"""
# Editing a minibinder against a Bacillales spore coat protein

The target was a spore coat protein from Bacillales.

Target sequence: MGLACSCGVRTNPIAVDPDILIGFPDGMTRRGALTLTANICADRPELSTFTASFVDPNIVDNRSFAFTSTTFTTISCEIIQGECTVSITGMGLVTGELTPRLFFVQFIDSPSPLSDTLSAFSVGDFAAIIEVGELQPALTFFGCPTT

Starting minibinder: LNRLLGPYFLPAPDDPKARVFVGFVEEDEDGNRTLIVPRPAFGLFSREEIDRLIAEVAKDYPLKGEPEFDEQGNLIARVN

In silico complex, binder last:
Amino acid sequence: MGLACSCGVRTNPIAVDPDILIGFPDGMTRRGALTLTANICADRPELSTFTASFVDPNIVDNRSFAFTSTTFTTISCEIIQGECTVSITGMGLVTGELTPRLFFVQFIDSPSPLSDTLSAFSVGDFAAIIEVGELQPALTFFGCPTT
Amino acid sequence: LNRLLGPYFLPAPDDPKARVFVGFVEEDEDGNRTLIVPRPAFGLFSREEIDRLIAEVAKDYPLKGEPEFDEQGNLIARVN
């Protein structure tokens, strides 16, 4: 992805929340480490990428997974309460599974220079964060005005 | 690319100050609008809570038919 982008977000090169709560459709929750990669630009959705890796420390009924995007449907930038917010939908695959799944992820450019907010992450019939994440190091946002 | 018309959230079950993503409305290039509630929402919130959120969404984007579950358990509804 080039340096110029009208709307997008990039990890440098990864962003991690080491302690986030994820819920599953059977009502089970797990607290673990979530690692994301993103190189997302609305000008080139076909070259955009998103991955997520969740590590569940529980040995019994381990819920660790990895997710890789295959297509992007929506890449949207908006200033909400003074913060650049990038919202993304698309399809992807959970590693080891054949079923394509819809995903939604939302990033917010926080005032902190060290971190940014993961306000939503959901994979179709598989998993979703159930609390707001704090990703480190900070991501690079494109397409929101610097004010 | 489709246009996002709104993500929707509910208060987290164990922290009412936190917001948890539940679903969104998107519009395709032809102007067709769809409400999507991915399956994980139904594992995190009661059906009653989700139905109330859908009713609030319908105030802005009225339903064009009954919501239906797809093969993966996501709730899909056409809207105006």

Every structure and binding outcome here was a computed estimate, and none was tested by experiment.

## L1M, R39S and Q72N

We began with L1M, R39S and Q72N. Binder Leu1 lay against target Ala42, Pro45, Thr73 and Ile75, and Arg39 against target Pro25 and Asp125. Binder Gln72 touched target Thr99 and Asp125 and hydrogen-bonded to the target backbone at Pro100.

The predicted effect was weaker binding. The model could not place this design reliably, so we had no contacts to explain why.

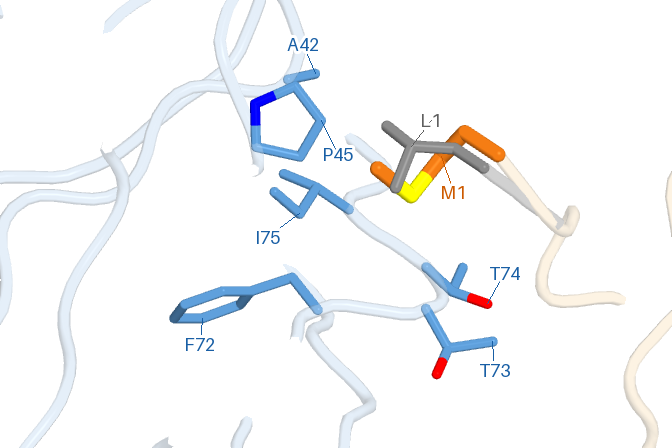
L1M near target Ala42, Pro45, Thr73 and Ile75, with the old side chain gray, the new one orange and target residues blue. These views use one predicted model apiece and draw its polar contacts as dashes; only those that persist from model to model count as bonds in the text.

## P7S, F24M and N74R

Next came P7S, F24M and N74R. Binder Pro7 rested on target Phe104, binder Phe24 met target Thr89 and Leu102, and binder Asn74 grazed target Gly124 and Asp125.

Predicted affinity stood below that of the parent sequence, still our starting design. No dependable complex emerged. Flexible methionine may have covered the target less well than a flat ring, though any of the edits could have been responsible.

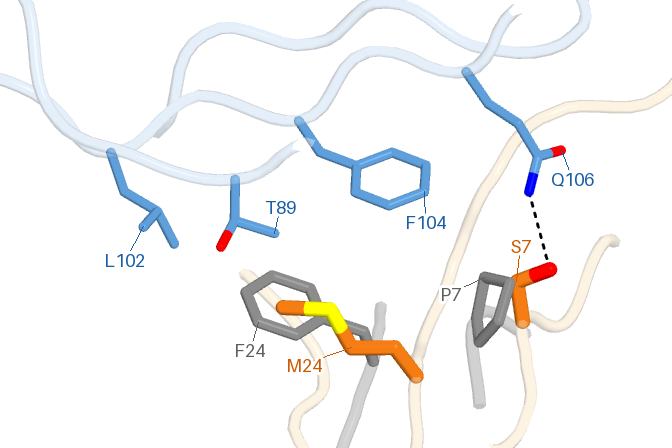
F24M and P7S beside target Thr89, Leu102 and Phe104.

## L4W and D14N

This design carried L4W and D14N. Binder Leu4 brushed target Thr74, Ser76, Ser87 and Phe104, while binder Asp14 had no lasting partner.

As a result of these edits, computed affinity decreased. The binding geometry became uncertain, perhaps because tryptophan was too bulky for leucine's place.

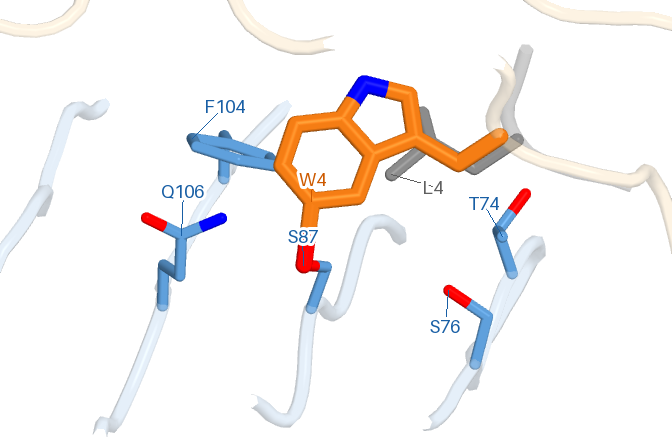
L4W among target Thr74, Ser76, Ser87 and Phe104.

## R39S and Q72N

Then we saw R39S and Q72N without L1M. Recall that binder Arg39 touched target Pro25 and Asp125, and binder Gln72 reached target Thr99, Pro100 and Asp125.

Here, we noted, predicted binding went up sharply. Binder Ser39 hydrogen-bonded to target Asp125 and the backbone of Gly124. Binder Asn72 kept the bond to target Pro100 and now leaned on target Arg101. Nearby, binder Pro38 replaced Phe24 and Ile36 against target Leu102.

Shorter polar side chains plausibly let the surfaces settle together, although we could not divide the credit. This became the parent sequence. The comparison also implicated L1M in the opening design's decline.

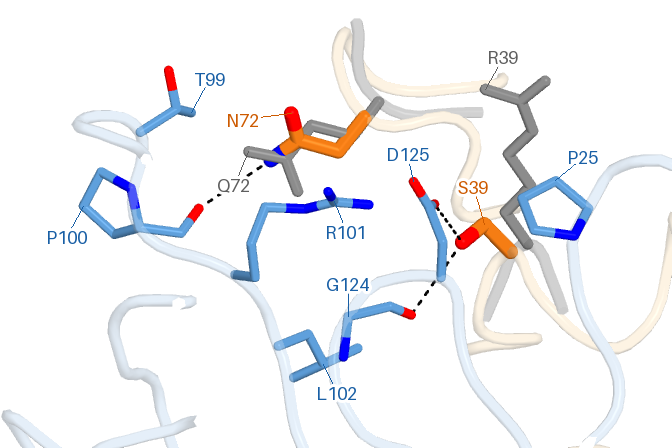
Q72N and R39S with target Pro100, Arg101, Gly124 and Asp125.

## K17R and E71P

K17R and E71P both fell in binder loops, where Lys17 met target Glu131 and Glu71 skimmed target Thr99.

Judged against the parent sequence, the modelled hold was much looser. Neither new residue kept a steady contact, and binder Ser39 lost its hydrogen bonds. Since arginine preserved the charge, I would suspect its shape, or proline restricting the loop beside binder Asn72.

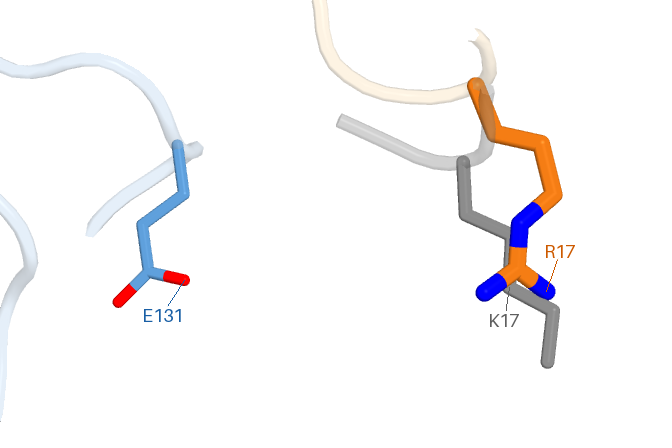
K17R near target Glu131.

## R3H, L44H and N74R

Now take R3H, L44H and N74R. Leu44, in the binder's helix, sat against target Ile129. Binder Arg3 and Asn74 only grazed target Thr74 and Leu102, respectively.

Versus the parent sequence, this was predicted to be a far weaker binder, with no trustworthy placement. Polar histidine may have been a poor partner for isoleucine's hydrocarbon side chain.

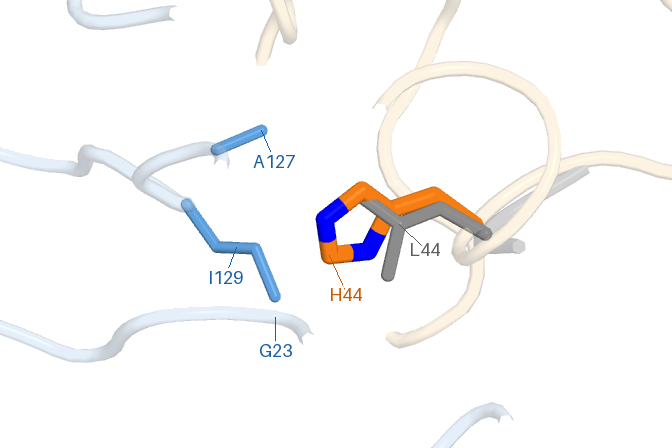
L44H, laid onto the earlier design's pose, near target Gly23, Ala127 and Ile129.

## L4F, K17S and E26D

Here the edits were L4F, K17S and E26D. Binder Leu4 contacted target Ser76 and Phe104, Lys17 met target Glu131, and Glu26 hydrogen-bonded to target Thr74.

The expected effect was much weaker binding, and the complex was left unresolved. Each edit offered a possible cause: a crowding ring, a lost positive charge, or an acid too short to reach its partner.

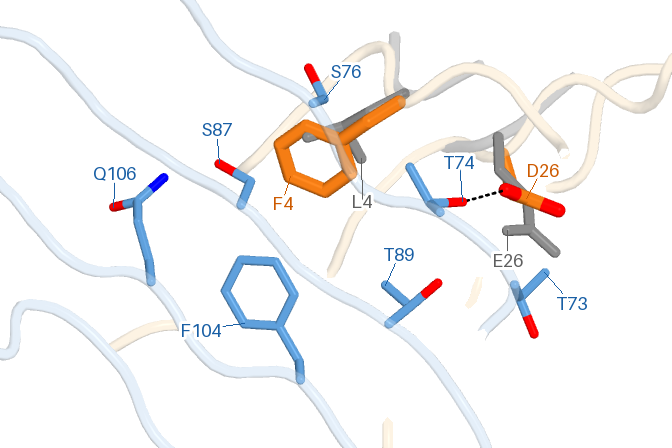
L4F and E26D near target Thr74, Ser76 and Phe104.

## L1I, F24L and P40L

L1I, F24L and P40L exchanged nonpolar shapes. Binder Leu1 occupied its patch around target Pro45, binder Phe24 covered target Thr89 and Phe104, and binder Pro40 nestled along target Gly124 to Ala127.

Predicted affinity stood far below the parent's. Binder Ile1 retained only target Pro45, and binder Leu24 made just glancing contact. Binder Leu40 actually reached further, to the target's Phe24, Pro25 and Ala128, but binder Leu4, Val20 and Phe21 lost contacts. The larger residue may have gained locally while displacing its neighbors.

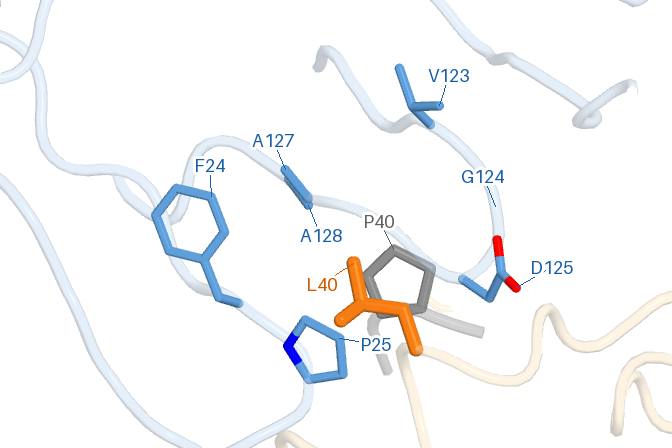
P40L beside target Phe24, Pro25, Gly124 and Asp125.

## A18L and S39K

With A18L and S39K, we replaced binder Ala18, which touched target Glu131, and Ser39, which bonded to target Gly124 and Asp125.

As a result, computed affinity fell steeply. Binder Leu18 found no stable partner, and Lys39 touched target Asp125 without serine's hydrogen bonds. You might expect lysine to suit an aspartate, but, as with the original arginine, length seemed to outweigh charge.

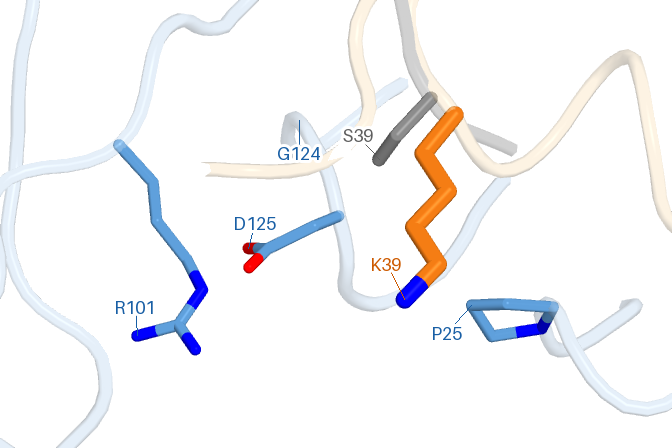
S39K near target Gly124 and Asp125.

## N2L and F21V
"""
**What the task asks**
Make an exact copy of the records above, one that has none of the pictures.

**Response**
# Editing a minibinder against a Bacillales spore coat protein

The target was a spore coat protein from Bacillales.

Target sequence: MGLACSCGVRTNPIAVDPDILIGFPDGMTRRGALTLTANICADRPELSTFTASFVDPNIVDNRSFAFTSTTFTTISCEIIQGECTVSITGMGLVTGELTPRLFFVQFIDSPSPLSDTLSAFSVGDFAAIIEVGELQPALTFFGCPTT

Starting minibinder: LNRLLGPYFLPAPDDPKARVFVGFVEEDEDGNRTLIVPRPAFGLFSREEIDRLIAEVAKDYPLKGEPEFDEQGNLIARVN

In silico complex, binder last:
Amino acid sequence: MGLACSCGVRTNPIAVDPDILIGFPDGMTRRGALTLTANICADRPELSTFTASFVDPNIVDNRSFAFTSTTFTTISCEIIQGECTVSITGMGLVTGELTPRLFFVQFIDSPSPLSDTLSAFSVGDFAAIIEVGELQPALTFFGCPTT
Amino acid sequence: LNRLLGPYFLPAPDDPKARVFVGFVEEDEDGNRTLIVPRPAFGLFSREEIDRLIAEVAKDYPLKGEPEFDEQGNLIARVN
């Protein structure tokens, strides 16, 4: 992805929340480490990428997974309460599974220079964060005005 | 690319100050609008809570038919 982008977000090169709560459709929750990669630009959705890796420390009924995007449907930038917010939908695959799944992820450019907010992450019939994440190091946002 | 018309959230079950993503409305290039509630929402919130959120969404984007579950358990509804 080039340096110029009208709307997008990039990890440098990864962003991690080491302690986030994820819920599953059977009502089970797990607290673990979530690692994301993103190189997302609305000008080139076909070259955009998103991955997520969740590590569940529980040995019994381990819920660790990895997710890789295959297509992007929506890449949207908006200033909400003074913060650049990038919202993304698309399809992807959970590693080891054949079923394509819809995903939604939302990033917010926080005032902190060290971190940014993961306000939503959901994979179709598989998993979703159930609390707001704090990703480190900070991501690079494109397409929101610097004010 | 489709246009996002709104993500929707509910208060987290164990922290009412936190917001948890539940679903969104998107519009395709032809102007067709769809409400999507991915399956994980139904594992995190009661059906009653989700139905109330859908009713609030319908105030802005009225339903064009009954919501239906797809093969993966996501709730899909056409809207105006």

Every structure and binding outcome here was a computed estimate, and none was tested by experiment.

## L1M, R39S and Q72N

We began with L1M, R39S and Q72N. Binder Leu1 lay against target Ala42, Pro45, Thr73 and Ile75, and Arg39 against target Pro25 and Asp125. Binder Gln72 touched target Thr99 and Asp125 and hydrogen-bonded to the target backbone at Pro100.

The predicted effect was weaker binding. The model could not place this design reliably, so we had no contacts to explain why.

L1M near target Ala42, Pro45, Thr73 and Ile75, with the old side chain gray, the new one orange and target residues blue. These views use one predicted model apiece and draw its polar contacts as dashes; only those that persist from model to model count as bonds in the text.

## P7S, F24M and N74R

Next came P7S, F24M and N74R. Binder Pro7 rested on target Phe104, binder Phe24 met target Thr89 and Leu102, and binder Asn74 grazed target Gly124 and Asp125.

Predicted affinity stood below that of the parent sequence, still our starting design. No dependable complex emerged. Flexible methionine may have covered the target less well than a flat ring, though any of the edits could have been responsible.

F24M and P7S beside target Thr89, Leu102 and Phe104.

## L4W and D14N

This design carried L4W and D14N. Binder Leu4 brushed target Thr74, Ser76, Ser87 and Phe104, while binder Asp14 had no lasting partner.

As a result of these edits, computed affinity decreased. The binding geometry became uncertain, perhaps because tryptophan was too bulky for leucine's place.

L4W among target Thr74, Ser76, Ser87 and Phe104.

## R39S and Q72N

Then we saw R39S and Q72N without L1M. Recall that binder Arg39 touched target Pro25 and Asp125, and binder Gln72 reached target Thr99, Pro100 and Asp125.

Here, we noted, predicted binding went up sharply. Binder Ser39 hydrogen-bonded to target Asp125 and the backbone of Gly124. Binder Asn72 kept the bond to target Pro100 and now leaned on target Arg101. Nearby, binder Pro38 replaced Phe24 and Ile36 against target Leu102.

Shorter polar side chains plausibly let the surfaces settle together, although we could not divide the credit. This became the parent sequence. The comparison also implicated L1M in the opening design's decline.

Q72N and R39S with target Pro100, Arg101, Gly124 and Asp125.

## K17R and E71P

K17R and E71P both fell in binder loops, where Lys17 met target Glu131 and Glu71 skimmed target Thr99.

Judged against the parent sequence, the modelled hold was much looser. Neither new residue kept a steady contact, and binder Ser39 lost its hydrogen bonds. Since arginine preserved the charge, I would suspect its shape, or proline restricting the loop beside binder Asn72.

K17R near target Glu131.

## R3H, L44H and N74R

Now take R3H, L44H and N74R. Leu44, in the binder's helix, sat against target Ile129. Binder Arg3 and Asn74 only grazed target Thr74 and Leu102, respectively.

Versus the parent sequence, this was predicted to be a far weaker binder, with no trustworthy placement. Polar histidine may have been a poor partner for isoleucine's hydrocarbon side chain.

L44H, laid onto the earlier design's pose, near target Gly23, Ala127 and Ile129.

## L4F, K17S and E26D

Here the edits were L4F, K17S and E26D. Binder Leu4 contacted target Ser76 and Phe104, Lys17 met target Glu131, and Glu26 hydrogen-bonded to target Thr74.

The expected effect was much weaker binding, and the complex was left unresolved. Each edit offered a possible cause: a crowding ring, a lost positive charge, or an acid too short to reach its partner.

L4F and E26D near target Thr74, Ser76 and Phe104.

## L1I, F24L and P40L

L1I, F24L and P40L exchanged nonpolar shapes. Binder Leu1 occupied its patch around target Pro45, binder Phe24 covered target Thr89 and Phe104, and binder Pro40 nestled along target Gly124 to Ala127.

Predicted affinity stood far below the parent's. Binder Ile1 retained only target Pro45, and binder Leu24 made just glancing contact. Binder Leu40 actually reached further, to the target's Phe24, Pro25 and Ala128, but binder Leu4, Val20 and Phe21 lost contacts. The larger residue may have gained locally while displacing its neighbors.

P40L beside target Phe24, Pro25, Gly124 and Asp125.

## A18L and S39K

With A18L and S39K, we replaced binder Ala18, which touched target Glu131, and Ser39, which bonded to target Gly124 and Asp125.

As a result, computed affinity fell steeply. Binder Leu18 found no stable partner, and Lys39 touched target Asp125 without serine's hydrogen bonds. You might expect lysine to suit an aspartate, but, as with the original arginine, length seemed to outweigh charge.

S39K near target Gly124 and Asp125.

## N2L and F21V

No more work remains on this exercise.